Twenty minutes later, and to the bewilderment of the cab driver, I got out at a vacant lot on the outskirts of Old Hegewisch. Along the periphery, plastic bags floated like ghosts over sideways shopping carts. The old auto warehouse was halfway across the lot; it was a huge, faceless structure, its cracked concrete walls stained with rust and pigeon crap. On either side, shipping containers were precariously stacked like giant Lego bricks, orange, beige and blue. Along the top, a worn sign reading GREENE’SAUTOSUPPLIESswung precariously from its final screw. I walked briskly towards it, feeling less scared than I should have been. I was running entirely on adrenalin now, and I could feel my pulse in my fingertips.
I walked along a row of corrugated steel containers until I found an alley barely wider than a car. It was pitch black and completely hidden from the entrance to the parking lot. At the end of the alley, I turned right and found two of the Falcones’ SUVs, parked and empty. So Luca and Nic were here already, but who had come in the other car? It was obvious why they had chosen the spot. It gave them a secret entrance and an immediate upper hand for when Jack arrived.
At the back of the warehouse, a small door was hidden behind several stacks of wooden crates. It was partially ajar. The lock had been broken, but I doubted its necessity – the door itself was already crumbling at the edges, and probably could have been kicked in by a child.
I tiptoed between the crates and slid through the door. The space inside was mostly empty; it was cold and dirty, and damp. The smell of mould hung in the air, and more stacks of termite-eaten crates were piled haphazardly around the edges, regurgitating strips of plastic packaging. A single wire cagelamp illuminated a circular space at the front, and another smaller light bulb had been strung near the centre, where the Falcones were standing, partially shielded by a tower of crates that came up to their chests. Luca was arguing with Felice, while Gino and Dom hovered behind them, fidgeting with their guns. Nic was several yards away, waiting just inside the front entrance. If only I could get his attention, maybe he would listen to me without being influenced by his brothers.
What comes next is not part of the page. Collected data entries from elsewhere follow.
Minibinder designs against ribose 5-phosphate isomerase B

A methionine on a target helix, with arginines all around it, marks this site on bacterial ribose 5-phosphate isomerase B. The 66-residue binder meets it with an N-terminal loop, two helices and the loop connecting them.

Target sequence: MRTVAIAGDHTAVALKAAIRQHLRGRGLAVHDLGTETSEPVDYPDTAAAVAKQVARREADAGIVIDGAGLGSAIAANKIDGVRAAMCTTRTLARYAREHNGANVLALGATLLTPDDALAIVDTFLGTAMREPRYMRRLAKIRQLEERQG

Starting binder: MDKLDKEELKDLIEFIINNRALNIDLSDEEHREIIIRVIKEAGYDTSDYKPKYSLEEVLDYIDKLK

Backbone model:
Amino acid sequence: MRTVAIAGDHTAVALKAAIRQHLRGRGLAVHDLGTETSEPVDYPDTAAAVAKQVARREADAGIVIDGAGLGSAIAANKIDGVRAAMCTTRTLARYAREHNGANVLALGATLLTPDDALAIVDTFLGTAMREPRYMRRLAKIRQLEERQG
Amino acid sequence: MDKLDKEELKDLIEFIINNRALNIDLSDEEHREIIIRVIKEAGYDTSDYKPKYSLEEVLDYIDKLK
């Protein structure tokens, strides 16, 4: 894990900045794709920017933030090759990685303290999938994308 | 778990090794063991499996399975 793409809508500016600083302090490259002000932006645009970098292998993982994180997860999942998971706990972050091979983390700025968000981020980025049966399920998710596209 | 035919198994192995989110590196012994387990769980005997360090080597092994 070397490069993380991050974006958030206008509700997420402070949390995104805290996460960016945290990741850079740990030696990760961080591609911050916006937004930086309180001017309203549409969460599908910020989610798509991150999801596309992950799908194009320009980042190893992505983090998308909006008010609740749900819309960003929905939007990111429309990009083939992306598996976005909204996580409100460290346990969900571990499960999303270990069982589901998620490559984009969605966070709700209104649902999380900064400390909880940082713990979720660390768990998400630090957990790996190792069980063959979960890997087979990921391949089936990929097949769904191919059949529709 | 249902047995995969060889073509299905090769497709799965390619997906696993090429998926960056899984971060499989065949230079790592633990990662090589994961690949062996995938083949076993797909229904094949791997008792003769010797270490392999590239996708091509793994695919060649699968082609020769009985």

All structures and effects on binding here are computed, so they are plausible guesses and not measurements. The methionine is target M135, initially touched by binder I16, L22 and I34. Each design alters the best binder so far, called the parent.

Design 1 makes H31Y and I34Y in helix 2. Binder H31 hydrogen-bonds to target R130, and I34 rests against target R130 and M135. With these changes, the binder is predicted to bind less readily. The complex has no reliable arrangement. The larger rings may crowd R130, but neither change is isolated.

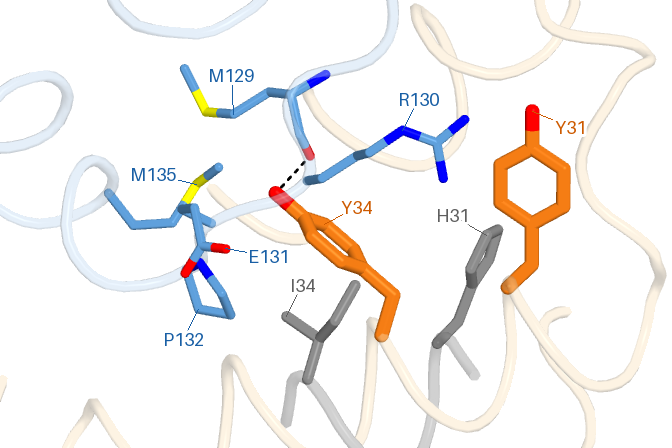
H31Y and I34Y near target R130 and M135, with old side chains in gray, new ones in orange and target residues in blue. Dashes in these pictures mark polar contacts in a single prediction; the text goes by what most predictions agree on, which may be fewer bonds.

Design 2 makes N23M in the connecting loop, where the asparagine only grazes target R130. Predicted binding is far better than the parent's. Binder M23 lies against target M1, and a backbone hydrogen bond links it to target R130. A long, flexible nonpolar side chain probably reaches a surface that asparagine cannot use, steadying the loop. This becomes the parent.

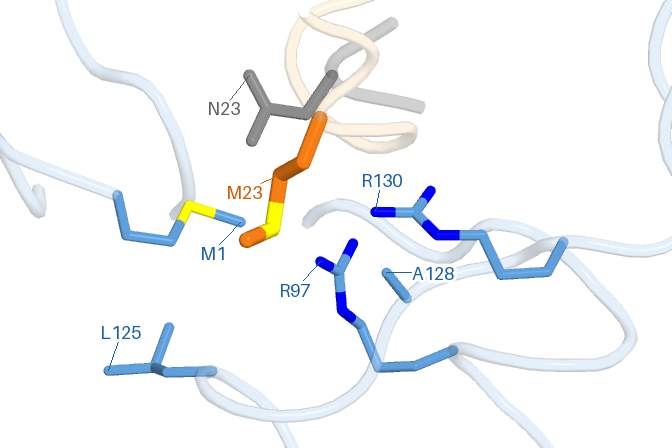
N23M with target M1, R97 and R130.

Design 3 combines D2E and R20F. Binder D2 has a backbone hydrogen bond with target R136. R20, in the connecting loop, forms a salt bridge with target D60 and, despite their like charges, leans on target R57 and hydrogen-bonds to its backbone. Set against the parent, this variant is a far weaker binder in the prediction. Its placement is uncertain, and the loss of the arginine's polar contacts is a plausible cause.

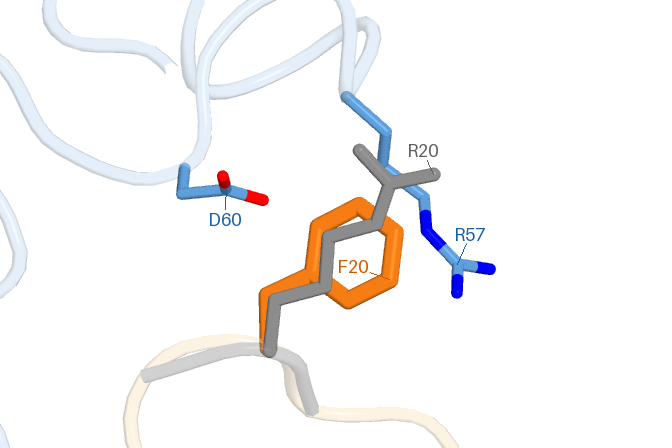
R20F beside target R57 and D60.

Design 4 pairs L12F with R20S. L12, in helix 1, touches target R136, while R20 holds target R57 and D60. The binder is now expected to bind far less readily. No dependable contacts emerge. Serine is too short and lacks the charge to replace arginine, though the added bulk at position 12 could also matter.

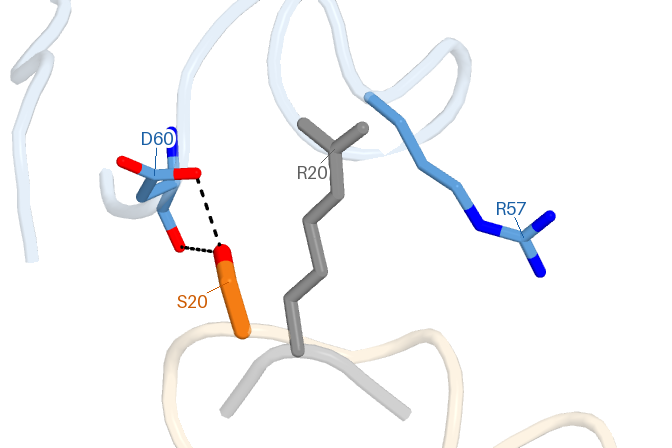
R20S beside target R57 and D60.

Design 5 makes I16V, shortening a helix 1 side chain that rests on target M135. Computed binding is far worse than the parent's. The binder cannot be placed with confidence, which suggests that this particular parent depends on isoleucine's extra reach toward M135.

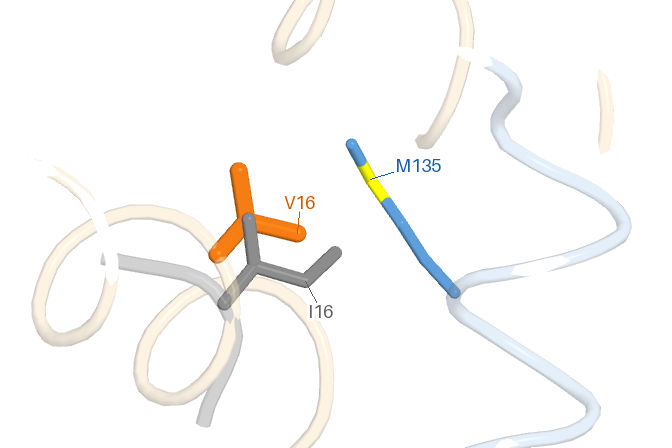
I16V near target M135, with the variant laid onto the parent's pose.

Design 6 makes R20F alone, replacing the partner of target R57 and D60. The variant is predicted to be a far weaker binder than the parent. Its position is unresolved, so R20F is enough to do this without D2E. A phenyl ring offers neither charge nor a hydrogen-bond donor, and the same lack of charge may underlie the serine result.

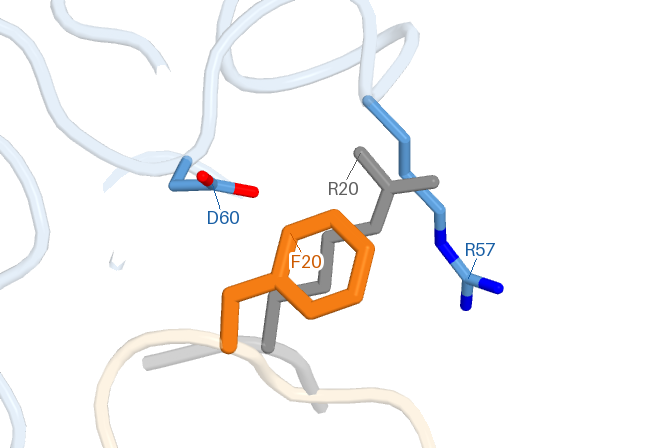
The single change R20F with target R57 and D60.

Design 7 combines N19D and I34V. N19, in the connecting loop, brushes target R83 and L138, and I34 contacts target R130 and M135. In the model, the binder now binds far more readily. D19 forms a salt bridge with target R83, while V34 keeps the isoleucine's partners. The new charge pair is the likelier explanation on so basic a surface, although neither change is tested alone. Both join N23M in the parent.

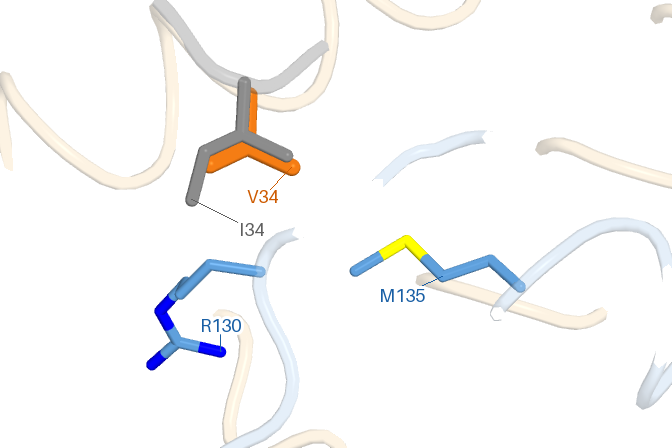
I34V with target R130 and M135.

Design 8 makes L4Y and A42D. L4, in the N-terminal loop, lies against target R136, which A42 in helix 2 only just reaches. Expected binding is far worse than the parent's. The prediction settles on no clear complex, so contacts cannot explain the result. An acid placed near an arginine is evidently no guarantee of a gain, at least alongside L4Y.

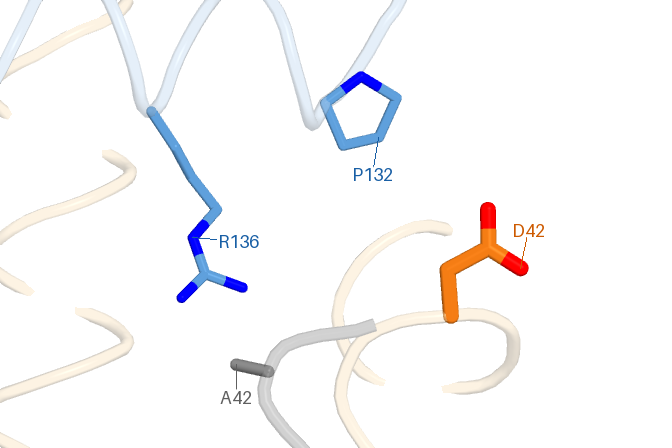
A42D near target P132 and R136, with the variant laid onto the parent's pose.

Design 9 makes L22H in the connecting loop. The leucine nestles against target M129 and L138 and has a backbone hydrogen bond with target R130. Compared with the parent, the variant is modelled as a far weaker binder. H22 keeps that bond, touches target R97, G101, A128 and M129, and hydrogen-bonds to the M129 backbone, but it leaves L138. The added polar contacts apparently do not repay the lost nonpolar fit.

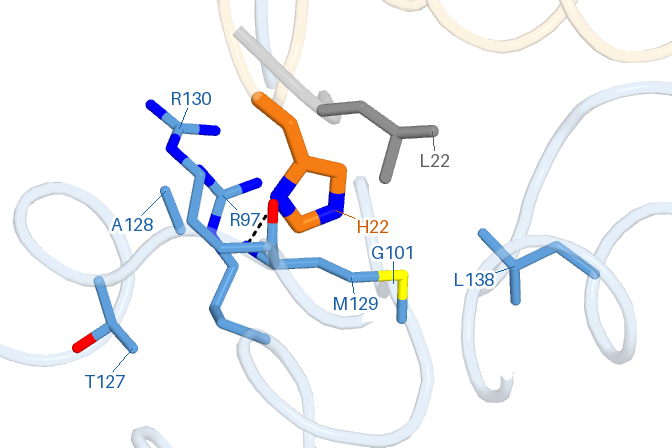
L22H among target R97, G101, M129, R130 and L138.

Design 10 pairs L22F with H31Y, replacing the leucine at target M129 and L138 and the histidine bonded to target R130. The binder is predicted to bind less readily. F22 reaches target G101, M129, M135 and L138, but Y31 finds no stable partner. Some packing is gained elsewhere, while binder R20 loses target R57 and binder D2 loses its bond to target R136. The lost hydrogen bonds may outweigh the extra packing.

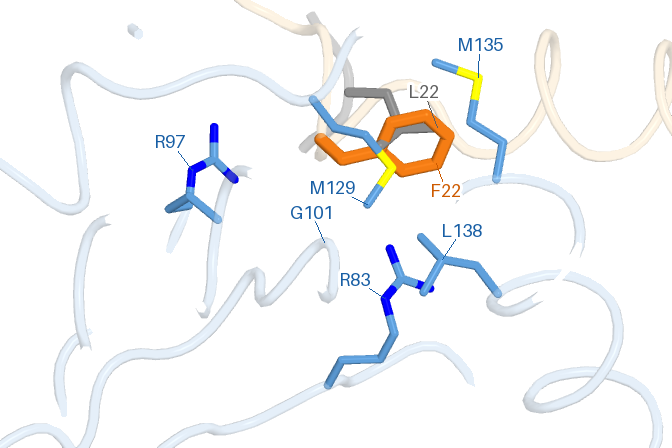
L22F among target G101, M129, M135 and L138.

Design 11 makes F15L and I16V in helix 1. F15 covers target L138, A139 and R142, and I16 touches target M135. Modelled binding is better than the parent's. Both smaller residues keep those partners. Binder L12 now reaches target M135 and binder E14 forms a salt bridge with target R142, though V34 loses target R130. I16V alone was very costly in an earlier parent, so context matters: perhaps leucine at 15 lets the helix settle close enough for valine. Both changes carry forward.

I started moving around the side of the warehouse, clutching at my sides as I bent low behind the boxes. Rats scurried in and out of crates, and I had to bite hard on my tongue to keep from yelping every time one skittered by my sneakers.
I stopped creeping and listened as the faraway rumblings of a car grew louder.
The activity in the warehouse fell deathly quiet.
The engine cut somewhere beyond the front entrance. I heard a car door shut.Jack. My heart was pounding hard and fast in my chest. Suddenly all I could think about was my uncle’s face when he walked into the guns that were about to be levelled at his head.